Background: Hospital admission due to breathlessness carries a significant burden to patients and healthcare systems, particularly impacting people in low-income countries. Prompt appropriate treatment is vital to improve outcomes, but this relies on accurate diagnostic tests which are of limited availability in resource-constrained settings. We will provide an accurate description of acute breathlessness presentations in a multicentre prospective cohort study in Malawi, a low resource setting in Southern Africa, and explore approaches to strengthen diagnostic capacity. Objectives: Primary objective: Delineate between causes of breathlessness among adults admitted to hospital in Malawi and report disease prevalence. Secondary objectives : Determine patient outcomes, including mortality and hospital readmission 90 days after admission; determine the diagnostic accuracy of biomarkers to differentiate between heart failure and respiratory infections (such as pneumonia) including brain natriuretic peptides, procalcitonin and C-reactive protein. Methods: This is a prospective longitudinal cohort study of adults (≥18 years) admitted to hospital with breathlessness across two hospitals: 1) Queen Elizabeth Central Hospital, Blantyre, Malawi; 2) Chiradzulu District Hospital, Chiradzulu, Malawi. Patients will be consecutively recruited within 24 hours of emergency presentation and followed-up until 90 days from hospital admission. We will conduct enhanced diagnostic tests with robust quality assurance and quality control to determine estimates of disease pathology. Diagnostic case definitions were selected following a systematic literature search. Discussion: This study will provide detailed epidemiological description of adult hospital admissions due to breathlessness in low-income settings, which is currently poorly understood. We will delineate between causes using established case definitions and conduct nested diagnostic evaluation. The results have the potential to facilitate development of interventions targeted to strengthen diagnostic capacity, enable prompt and appropriate treatment, and ultimately improve both patient care and outcomes.

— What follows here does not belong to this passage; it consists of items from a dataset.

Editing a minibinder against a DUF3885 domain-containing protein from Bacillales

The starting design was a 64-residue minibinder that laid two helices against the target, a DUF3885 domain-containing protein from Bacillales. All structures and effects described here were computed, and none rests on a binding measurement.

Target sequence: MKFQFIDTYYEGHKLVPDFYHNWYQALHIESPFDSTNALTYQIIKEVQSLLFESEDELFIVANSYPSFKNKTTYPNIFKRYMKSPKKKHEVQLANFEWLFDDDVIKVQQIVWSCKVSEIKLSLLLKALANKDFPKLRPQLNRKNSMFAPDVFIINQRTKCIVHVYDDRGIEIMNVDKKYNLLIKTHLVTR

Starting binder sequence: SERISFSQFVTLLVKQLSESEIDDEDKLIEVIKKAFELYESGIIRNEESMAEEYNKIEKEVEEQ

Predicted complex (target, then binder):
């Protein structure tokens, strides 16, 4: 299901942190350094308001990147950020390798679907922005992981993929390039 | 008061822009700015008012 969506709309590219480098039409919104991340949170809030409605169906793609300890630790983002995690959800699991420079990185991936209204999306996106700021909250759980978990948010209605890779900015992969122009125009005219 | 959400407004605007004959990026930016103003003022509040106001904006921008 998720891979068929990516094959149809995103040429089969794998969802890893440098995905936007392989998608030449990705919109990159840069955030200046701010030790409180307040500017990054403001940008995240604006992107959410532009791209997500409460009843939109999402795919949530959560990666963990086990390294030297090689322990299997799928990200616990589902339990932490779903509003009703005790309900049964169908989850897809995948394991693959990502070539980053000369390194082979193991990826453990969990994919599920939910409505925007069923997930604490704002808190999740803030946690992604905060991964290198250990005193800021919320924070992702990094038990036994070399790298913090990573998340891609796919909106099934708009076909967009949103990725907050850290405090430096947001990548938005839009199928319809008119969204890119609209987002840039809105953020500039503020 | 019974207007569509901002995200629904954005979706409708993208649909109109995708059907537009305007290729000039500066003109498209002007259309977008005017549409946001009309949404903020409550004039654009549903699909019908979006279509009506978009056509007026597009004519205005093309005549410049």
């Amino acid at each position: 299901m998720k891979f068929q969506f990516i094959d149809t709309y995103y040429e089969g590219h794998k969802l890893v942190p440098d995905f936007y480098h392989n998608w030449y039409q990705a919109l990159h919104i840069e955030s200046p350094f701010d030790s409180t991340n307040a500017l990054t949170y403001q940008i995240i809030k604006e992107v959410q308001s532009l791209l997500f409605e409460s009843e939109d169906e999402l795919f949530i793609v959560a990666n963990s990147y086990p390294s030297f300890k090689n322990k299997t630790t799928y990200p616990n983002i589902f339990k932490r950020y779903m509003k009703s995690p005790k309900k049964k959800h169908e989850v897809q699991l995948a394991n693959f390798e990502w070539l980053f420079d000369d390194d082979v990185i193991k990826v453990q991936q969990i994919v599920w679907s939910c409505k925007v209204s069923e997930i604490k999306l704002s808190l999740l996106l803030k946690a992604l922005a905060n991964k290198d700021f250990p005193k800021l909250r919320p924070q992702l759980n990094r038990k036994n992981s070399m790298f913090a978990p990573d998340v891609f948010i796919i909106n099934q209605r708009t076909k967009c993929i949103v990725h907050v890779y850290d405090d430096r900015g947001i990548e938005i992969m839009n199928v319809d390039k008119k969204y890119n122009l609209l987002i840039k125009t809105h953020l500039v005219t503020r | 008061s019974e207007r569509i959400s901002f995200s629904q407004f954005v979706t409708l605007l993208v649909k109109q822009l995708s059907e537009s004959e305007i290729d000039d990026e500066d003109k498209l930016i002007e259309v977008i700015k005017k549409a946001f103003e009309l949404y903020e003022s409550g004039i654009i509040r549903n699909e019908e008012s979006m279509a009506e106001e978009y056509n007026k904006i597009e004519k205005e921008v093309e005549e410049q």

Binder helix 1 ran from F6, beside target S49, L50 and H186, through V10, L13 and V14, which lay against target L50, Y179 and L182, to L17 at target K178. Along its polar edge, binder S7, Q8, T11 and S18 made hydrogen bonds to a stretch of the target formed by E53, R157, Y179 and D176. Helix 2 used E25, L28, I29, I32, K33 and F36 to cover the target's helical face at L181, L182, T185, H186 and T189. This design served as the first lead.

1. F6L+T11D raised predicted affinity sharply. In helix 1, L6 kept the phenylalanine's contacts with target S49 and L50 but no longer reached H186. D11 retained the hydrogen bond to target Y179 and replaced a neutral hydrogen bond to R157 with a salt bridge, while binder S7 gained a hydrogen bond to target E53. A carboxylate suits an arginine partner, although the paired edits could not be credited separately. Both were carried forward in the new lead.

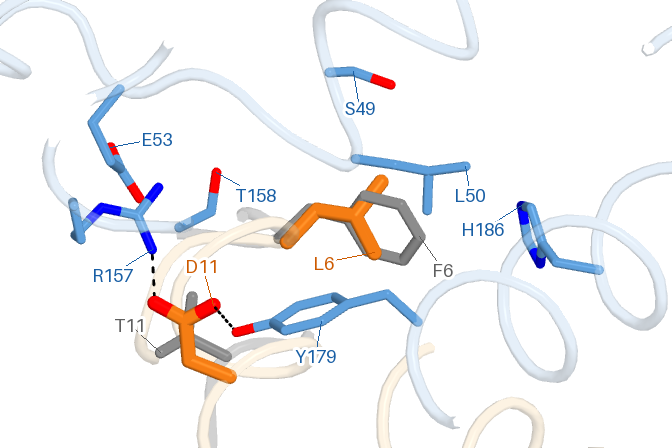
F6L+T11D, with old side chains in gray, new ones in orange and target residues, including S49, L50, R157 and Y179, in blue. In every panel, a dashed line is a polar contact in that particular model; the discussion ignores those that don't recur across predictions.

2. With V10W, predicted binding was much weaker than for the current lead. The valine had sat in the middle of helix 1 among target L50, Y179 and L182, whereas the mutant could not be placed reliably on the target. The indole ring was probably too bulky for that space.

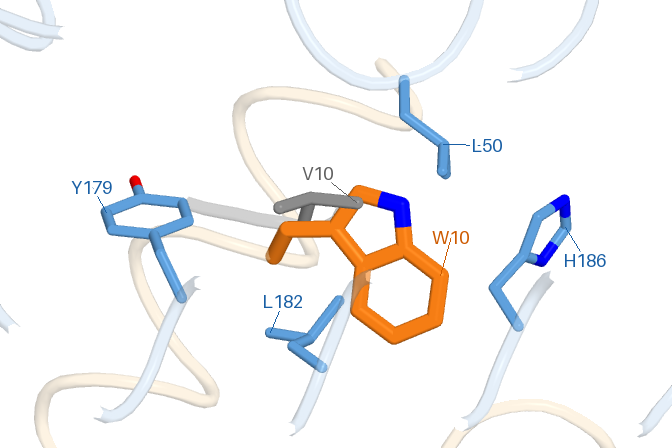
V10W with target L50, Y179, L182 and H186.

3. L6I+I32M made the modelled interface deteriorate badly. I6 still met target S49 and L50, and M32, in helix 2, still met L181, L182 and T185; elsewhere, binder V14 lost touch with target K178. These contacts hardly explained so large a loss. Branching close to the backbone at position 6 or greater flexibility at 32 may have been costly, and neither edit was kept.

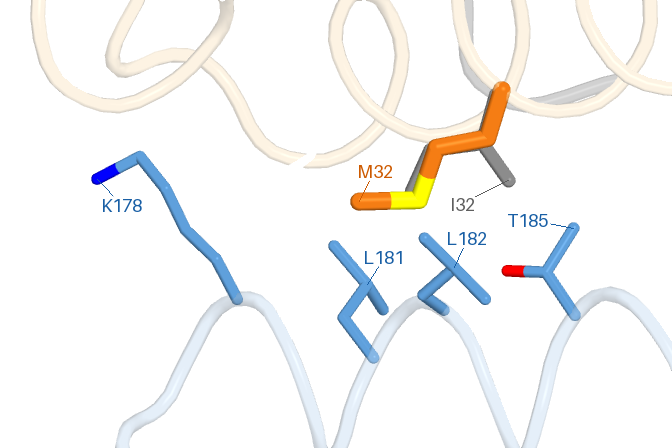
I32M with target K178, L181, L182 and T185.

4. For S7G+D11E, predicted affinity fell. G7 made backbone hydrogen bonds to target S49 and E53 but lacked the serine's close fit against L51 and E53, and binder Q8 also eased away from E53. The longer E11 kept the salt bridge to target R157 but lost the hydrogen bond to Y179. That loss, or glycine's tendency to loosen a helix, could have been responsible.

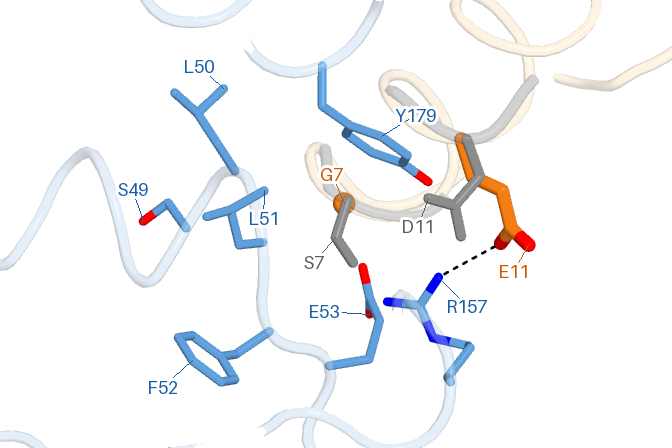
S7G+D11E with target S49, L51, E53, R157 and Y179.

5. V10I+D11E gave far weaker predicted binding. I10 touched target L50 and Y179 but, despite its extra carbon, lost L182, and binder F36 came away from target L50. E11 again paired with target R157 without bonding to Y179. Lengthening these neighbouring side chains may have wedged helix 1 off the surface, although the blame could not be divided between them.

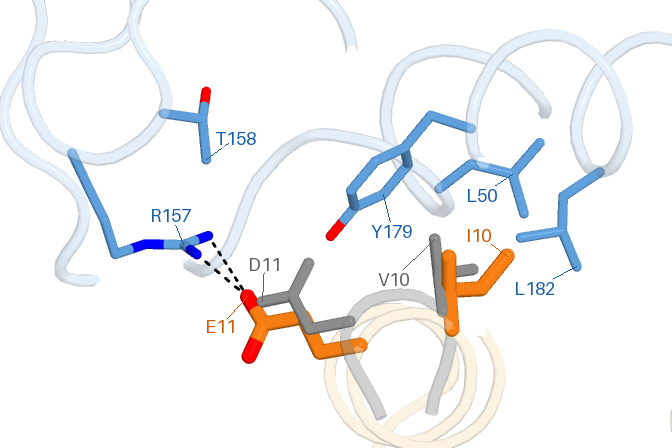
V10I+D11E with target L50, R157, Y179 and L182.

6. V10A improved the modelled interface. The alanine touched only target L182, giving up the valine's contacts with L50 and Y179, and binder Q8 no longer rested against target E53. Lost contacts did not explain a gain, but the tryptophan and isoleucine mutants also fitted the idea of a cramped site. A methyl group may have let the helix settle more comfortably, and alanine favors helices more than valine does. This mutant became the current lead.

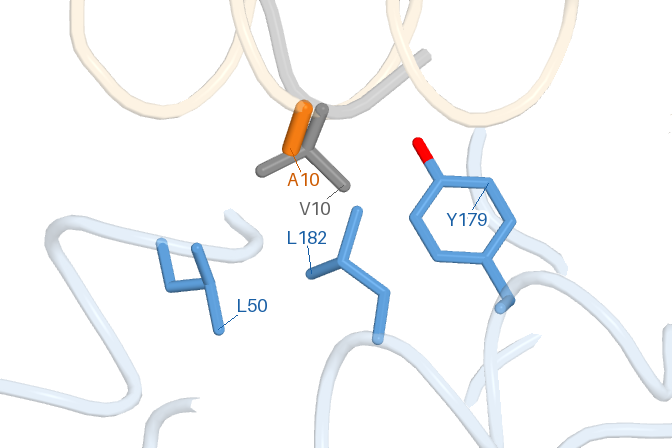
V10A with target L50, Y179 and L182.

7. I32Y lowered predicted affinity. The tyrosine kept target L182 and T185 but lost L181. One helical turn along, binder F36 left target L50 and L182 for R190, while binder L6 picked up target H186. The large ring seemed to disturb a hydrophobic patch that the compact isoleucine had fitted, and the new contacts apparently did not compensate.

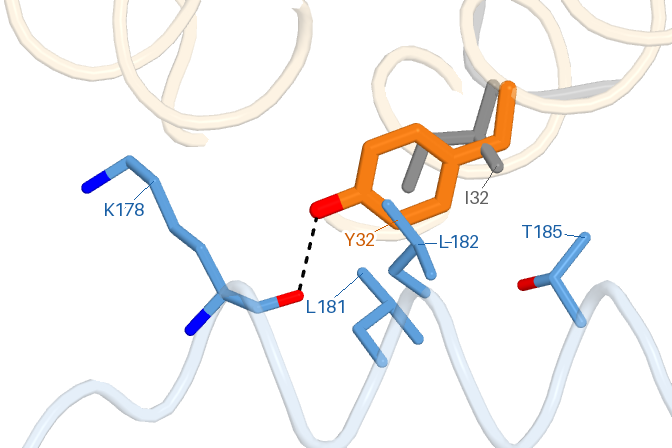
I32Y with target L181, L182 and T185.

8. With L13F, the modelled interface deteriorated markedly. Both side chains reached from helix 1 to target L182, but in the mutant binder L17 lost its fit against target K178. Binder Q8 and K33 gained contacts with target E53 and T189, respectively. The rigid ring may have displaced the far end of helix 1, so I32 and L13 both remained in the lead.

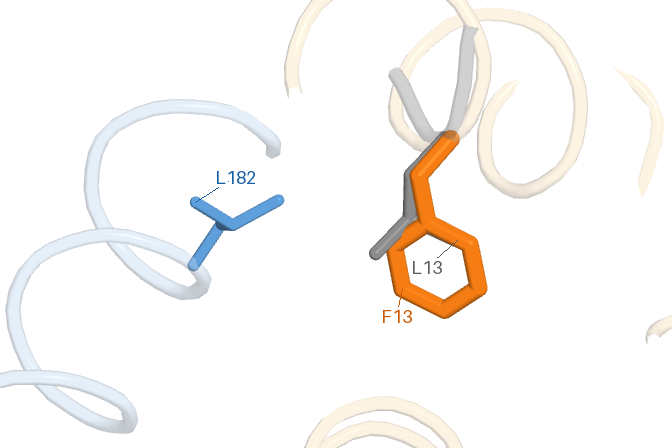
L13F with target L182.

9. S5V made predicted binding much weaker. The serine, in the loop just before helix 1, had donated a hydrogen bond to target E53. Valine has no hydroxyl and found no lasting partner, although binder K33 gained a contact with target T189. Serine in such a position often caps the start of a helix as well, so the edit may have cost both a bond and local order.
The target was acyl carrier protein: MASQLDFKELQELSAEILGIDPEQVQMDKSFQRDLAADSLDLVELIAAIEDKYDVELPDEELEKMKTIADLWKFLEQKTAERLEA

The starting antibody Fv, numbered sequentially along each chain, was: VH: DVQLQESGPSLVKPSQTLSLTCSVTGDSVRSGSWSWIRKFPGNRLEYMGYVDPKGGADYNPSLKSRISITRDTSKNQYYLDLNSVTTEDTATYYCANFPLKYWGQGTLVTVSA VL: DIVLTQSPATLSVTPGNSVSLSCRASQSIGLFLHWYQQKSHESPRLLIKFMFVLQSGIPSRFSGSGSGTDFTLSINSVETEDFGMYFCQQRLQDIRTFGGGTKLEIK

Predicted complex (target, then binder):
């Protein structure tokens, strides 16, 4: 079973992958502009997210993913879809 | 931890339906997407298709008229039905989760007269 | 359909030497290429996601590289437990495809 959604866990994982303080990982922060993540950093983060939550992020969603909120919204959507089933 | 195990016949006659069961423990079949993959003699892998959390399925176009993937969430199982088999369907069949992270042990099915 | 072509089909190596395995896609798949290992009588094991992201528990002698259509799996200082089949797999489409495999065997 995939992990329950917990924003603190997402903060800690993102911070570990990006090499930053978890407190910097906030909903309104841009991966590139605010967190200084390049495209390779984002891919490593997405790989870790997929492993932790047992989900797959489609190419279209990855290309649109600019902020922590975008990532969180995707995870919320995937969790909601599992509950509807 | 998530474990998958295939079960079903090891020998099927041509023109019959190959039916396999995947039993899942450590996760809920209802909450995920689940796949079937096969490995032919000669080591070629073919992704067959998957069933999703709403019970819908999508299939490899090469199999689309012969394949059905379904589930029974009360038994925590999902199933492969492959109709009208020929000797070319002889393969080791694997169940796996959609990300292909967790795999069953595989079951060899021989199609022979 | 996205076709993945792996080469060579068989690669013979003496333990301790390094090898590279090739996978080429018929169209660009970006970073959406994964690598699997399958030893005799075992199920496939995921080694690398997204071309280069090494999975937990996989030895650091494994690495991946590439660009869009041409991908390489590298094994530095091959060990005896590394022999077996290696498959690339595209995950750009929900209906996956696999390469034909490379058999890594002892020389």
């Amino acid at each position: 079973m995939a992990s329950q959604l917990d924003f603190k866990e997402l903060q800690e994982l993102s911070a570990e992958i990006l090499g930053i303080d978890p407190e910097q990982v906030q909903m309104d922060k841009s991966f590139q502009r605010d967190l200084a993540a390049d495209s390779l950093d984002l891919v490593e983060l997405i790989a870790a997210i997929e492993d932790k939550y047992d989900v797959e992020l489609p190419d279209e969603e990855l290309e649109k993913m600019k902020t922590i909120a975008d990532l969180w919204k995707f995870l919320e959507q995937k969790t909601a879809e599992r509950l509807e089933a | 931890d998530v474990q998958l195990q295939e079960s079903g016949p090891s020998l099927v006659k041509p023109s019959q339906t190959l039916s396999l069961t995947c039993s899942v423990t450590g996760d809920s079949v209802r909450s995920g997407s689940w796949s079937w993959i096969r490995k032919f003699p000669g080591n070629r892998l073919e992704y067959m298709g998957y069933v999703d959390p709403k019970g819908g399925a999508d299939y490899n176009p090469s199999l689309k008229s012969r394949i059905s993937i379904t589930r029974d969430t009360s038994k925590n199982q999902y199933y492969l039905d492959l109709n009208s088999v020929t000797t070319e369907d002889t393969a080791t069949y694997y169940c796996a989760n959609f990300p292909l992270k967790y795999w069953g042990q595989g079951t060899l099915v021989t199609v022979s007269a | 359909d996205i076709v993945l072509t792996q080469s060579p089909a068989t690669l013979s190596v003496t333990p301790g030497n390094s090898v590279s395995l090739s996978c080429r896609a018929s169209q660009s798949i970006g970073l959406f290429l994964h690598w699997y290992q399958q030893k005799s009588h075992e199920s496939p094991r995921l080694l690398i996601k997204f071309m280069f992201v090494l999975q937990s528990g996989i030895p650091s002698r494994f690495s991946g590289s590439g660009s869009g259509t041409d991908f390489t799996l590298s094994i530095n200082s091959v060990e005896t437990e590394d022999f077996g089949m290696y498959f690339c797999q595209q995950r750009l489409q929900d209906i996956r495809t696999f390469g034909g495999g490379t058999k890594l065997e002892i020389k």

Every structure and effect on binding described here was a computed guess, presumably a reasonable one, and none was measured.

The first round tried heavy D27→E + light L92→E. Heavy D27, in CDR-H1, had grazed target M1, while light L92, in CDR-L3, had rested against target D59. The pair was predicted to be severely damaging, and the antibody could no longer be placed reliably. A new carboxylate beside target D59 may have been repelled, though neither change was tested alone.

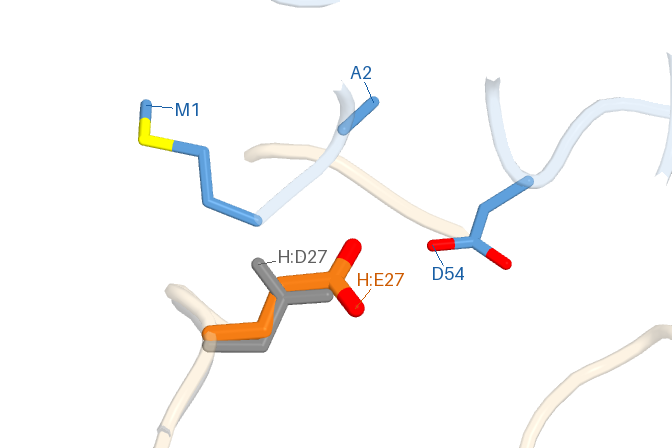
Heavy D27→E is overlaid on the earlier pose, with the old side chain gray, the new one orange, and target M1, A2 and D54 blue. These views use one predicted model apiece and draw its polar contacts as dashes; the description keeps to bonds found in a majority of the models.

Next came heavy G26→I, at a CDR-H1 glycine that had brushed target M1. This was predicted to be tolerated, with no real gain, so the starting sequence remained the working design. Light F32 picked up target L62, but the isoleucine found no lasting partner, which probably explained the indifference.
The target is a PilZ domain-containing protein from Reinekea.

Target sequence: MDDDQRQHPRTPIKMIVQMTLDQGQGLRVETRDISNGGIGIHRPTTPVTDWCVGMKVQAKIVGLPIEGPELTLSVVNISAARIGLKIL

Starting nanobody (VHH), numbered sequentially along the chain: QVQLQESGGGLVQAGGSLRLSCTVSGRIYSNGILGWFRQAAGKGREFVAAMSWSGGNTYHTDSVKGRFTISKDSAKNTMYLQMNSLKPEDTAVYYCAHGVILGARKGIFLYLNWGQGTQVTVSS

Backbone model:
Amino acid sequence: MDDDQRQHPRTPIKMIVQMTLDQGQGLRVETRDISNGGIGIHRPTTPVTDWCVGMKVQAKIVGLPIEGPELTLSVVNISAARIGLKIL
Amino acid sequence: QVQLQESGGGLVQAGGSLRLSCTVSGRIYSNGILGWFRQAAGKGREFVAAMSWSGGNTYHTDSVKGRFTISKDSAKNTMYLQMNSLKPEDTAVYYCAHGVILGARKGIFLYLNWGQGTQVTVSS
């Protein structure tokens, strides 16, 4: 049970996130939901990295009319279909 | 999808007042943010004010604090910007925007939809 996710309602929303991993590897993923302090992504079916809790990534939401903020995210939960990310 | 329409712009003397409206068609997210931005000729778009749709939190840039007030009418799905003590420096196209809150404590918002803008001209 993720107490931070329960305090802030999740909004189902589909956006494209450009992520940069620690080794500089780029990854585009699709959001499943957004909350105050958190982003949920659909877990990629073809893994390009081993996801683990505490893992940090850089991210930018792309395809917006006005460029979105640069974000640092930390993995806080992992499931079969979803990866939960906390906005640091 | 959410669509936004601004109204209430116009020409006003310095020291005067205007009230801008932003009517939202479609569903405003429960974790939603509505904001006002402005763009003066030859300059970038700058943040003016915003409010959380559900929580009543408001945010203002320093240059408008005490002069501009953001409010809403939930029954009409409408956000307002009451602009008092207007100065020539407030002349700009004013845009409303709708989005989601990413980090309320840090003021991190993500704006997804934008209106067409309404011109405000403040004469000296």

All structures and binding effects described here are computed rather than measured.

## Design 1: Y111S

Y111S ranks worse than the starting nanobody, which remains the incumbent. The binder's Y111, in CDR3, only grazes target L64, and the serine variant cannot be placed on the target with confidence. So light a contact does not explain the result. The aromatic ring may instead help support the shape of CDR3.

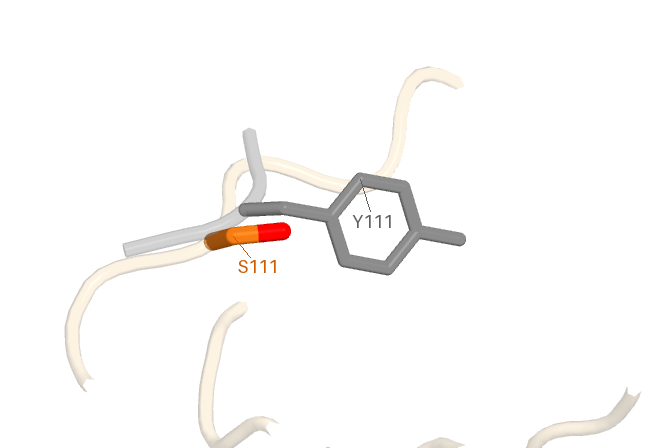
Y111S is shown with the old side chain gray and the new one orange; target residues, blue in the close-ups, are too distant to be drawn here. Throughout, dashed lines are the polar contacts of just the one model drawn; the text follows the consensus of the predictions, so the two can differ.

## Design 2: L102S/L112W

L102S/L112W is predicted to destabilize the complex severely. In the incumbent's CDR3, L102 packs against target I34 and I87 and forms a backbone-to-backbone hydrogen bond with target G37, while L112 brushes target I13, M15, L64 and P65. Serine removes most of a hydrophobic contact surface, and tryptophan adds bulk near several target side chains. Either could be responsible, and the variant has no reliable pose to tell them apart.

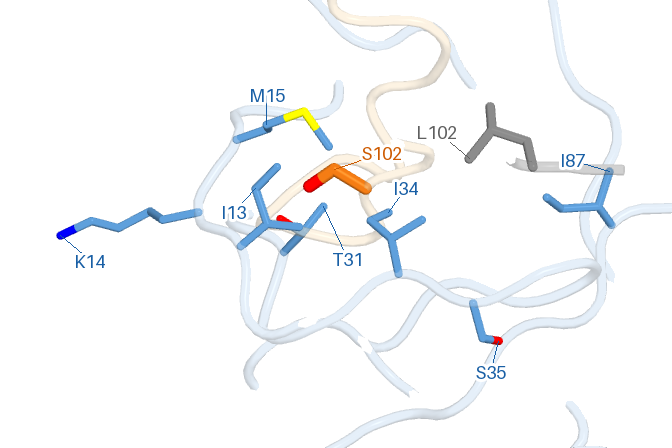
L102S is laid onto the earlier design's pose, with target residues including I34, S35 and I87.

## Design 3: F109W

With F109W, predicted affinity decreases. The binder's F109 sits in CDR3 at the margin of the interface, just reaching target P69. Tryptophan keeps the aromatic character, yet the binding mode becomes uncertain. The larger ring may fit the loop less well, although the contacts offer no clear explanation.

BACKGROUND: People admitted to hospital with symptoms of breathlessness are often severely ill and need quick, accurate assessment to facilitate timely initiation of appropriate treatments. In low resource settings, such as Malawi, limited access to diagnostic equipment impedes patient assessment. Failure to identify and treat the underlying diagnosis may lead to preventable death. AIMS: This cohort study aims to delineate between common, treatable causes of breathlessness among adult patients admitted to hospital in Malawi and measure survival. We will also evaluate the performance of blood markers to diagnose and differentiate between conditions. The results will help us develop context-appropriate diagnostic and treatment algorithms based on resources available in the health system Methods in brief: We will recruit adult patients who present to hospital with breathlessness in a central national referral hospital (Queen Elizabeth Central Hospital, Blantyre), and a district hospital (Chiradzulu District Hospital, Chiradzulu). We will conduct enhanced diagnostic tests to determine causes of breathlessness against internationally accepted diagnostic guidelines. Patients will be followed up throughout their hospital admission and after discharge, until 90 days. INTERPRETATION: This study aligns with World Health Assembly resolutions on 'Strengthening diagnostics capacity' and on 'Integrated emergency, critical and operative care for universal health coverage and protection from health emergencies'. The results of this study will have the potential to facilitate development of interventions targeted to strengthen diagnostic capacity, enable prompt and appropriate treatment, and ultimately improve care and outcomes for acutely unwell patients.